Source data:
_ _ _ _ _ _ _

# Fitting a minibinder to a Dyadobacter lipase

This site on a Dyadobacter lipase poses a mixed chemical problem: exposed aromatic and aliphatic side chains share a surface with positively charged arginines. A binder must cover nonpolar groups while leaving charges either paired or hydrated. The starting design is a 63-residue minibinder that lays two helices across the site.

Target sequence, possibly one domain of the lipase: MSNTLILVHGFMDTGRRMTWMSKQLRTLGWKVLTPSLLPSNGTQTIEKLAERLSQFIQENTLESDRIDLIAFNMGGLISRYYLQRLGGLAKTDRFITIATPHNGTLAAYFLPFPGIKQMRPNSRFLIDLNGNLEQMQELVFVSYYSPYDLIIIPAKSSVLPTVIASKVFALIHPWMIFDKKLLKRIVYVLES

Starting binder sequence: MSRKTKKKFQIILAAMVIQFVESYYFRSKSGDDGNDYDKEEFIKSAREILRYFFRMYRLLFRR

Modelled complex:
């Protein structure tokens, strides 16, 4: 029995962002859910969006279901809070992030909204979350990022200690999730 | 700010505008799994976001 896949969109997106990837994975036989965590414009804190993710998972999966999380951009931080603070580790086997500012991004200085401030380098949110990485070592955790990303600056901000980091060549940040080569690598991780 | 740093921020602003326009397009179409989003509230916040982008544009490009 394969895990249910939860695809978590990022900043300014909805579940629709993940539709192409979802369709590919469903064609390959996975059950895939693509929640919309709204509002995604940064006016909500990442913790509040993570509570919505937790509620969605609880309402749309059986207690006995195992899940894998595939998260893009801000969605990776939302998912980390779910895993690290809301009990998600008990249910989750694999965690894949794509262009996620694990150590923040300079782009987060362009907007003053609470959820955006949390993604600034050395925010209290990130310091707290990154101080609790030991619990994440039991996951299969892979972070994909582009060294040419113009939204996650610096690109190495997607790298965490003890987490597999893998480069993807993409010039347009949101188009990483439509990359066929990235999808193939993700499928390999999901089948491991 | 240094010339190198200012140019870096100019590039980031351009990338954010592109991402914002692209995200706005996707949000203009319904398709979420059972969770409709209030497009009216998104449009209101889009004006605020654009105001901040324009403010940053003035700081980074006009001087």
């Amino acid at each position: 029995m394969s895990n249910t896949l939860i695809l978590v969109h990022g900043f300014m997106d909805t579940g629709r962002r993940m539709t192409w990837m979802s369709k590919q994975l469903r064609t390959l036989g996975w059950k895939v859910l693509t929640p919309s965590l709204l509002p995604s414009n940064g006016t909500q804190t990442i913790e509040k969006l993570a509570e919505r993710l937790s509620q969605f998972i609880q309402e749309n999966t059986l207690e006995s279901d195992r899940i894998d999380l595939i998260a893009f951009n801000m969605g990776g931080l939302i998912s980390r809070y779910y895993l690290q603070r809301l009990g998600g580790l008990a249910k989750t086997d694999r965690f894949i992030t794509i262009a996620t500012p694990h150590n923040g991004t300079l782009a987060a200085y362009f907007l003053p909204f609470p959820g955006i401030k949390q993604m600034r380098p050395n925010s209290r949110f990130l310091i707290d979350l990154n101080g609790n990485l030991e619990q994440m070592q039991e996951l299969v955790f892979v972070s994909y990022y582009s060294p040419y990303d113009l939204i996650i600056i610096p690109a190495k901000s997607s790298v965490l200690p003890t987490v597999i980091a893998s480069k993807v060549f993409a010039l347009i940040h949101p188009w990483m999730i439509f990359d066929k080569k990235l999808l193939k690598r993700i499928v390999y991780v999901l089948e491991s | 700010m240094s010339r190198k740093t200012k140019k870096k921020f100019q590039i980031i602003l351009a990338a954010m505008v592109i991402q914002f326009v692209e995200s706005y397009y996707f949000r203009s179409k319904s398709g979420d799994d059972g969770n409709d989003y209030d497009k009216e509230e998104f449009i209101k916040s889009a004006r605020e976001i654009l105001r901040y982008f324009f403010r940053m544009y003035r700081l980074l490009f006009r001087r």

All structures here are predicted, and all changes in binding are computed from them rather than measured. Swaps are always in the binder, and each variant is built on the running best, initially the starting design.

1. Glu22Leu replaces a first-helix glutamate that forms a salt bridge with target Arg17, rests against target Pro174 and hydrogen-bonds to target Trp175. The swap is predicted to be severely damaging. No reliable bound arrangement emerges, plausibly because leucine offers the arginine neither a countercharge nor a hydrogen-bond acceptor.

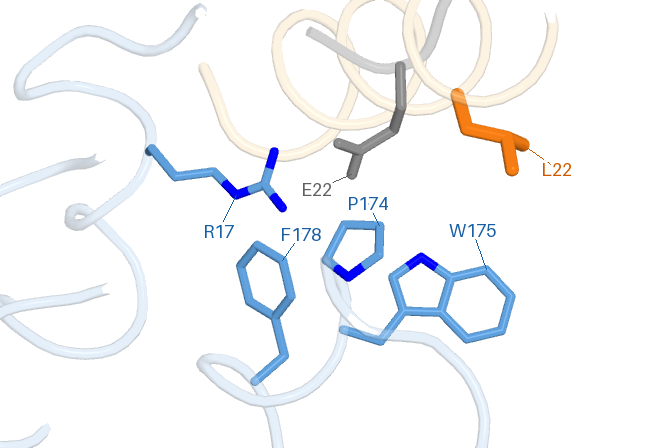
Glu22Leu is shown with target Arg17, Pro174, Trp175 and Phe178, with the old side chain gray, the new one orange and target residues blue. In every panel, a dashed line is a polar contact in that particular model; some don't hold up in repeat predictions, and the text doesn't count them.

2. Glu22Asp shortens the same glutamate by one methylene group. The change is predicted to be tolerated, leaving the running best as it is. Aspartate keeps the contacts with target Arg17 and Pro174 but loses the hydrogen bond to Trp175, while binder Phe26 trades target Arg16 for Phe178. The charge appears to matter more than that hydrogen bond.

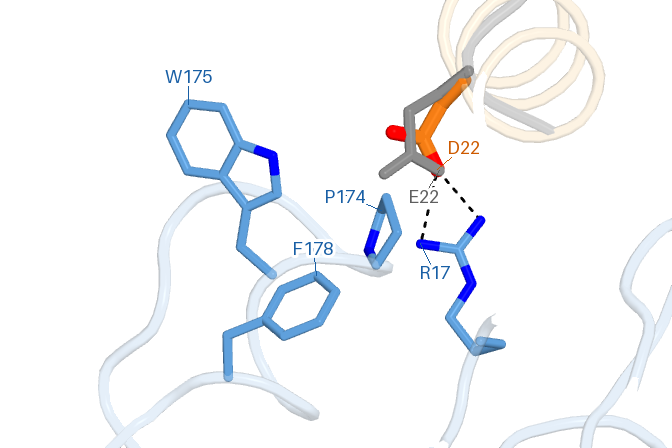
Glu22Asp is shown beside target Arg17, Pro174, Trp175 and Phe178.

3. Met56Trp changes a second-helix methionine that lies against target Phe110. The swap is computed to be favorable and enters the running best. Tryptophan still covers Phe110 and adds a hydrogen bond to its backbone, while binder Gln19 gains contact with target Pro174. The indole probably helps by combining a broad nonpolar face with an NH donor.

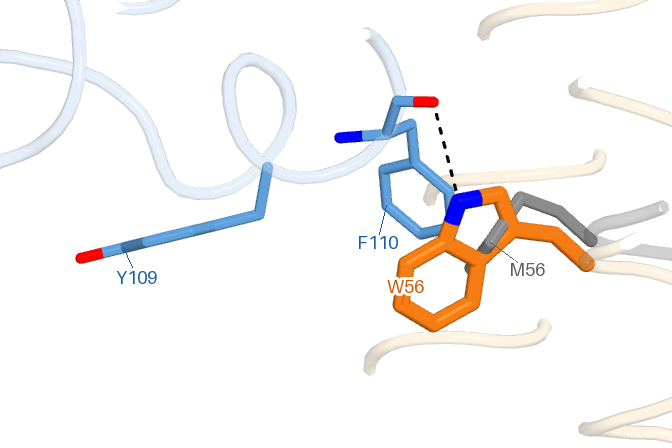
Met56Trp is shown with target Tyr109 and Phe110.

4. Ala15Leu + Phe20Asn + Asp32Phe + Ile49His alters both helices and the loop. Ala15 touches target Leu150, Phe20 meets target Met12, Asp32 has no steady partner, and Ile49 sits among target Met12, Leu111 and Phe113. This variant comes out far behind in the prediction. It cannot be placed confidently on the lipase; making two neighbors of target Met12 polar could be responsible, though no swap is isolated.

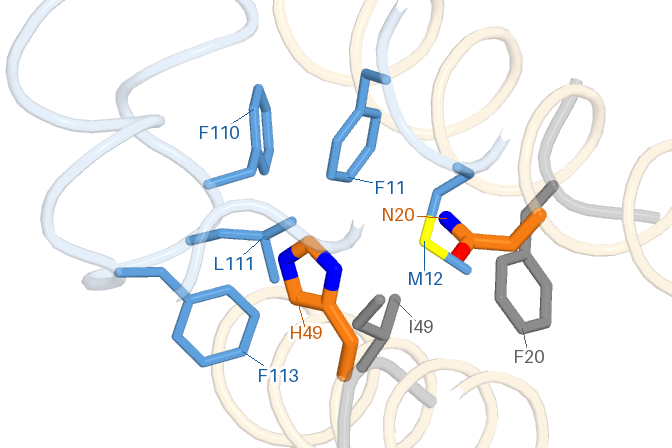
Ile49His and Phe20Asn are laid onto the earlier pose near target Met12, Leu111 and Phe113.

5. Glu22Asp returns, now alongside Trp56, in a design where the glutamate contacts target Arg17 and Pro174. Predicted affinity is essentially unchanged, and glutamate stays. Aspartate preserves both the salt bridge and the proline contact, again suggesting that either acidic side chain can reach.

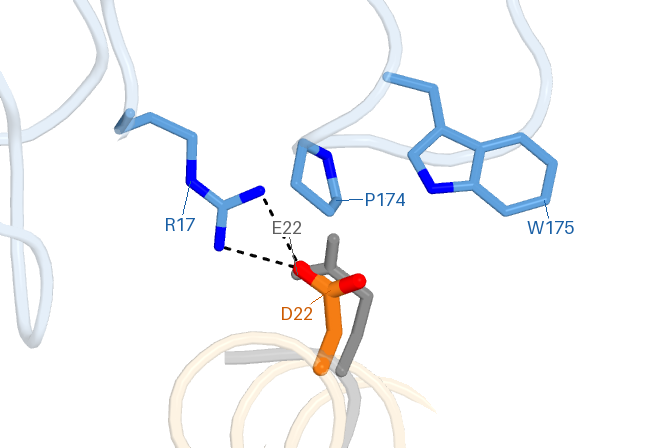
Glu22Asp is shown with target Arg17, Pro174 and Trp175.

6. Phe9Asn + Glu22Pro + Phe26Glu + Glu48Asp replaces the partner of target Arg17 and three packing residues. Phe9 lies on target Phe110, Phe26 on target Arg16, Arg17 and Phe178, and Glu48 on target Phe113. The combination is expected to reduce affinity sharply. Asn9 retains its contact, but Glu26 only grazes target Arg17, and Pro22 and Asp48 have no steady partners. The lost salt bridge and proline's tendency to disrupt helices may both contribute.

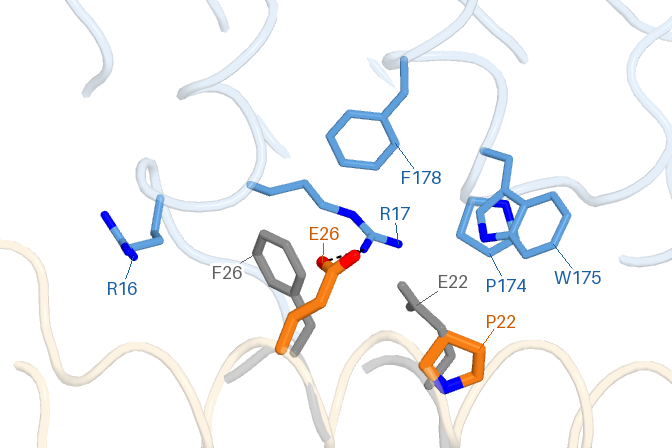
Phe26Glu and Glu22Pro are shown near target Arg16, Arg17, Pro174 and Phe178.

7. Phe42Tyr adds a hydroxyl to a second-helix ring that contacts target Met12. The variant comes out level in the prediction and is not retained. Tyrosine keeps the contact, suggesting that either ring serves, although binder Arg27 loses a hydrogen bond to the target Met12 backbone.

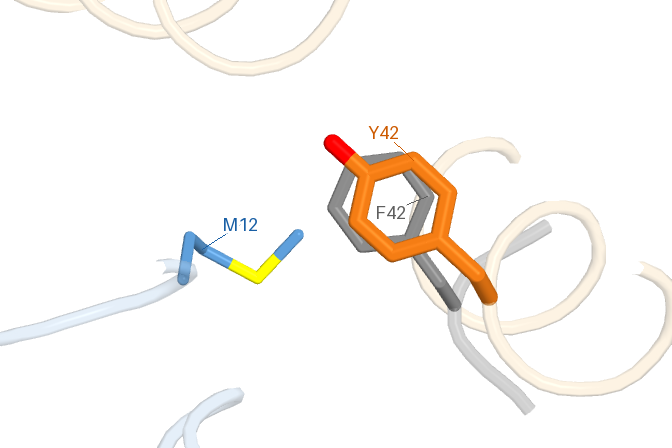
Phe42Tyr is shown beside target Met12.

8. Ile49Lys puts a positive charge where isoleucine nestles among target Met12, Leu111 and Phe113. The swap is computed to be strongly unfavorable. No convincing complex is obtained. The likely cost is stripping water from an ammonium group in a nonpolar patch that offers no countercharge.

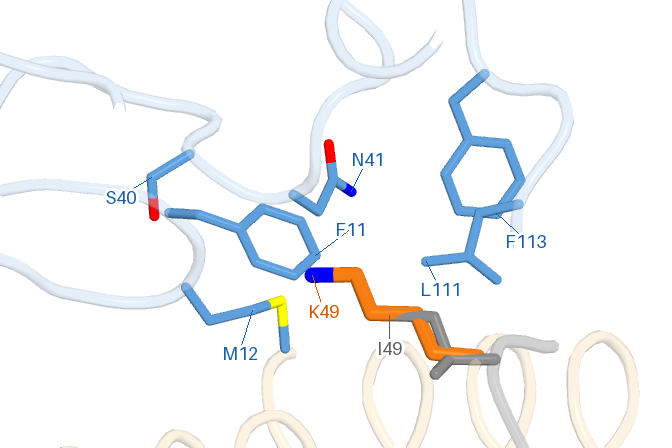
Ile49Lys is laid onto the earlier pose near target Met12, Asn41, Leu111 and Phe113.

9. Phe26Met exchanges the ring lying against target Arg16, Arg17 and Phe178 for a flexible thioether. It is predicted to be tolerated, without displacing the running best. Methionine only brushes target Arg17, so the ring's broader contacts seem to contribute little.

_ _ _ _ _ _ _

If a line in the data holds the string "sequence", copy that line.

Result.
Target sequence, possibly one domain of the lipase: MSNTLILVHGFMDTGRRMTWMSKQLRTLGWKVLTPSLLPSNGTQTIEKLAERLSQFIQENTLESDRIDLIAFNMGGLISRYYLQRLGGLAKTDRFITIATPHNGTLAAYFLPFPGIKQMRPNSRFLIDLNGNLEQMQELVFVSYYSPYDLIIIPAKSSVLPTVIASKVFALIHPWMIFDKKLLKRIVYVLES
Starting binder sequence: MSRKTKKKFQIILAAMVIQFVESYYFRSKSGDDGNDYDKEEFIKSAREILRYFFRMYRLLFRR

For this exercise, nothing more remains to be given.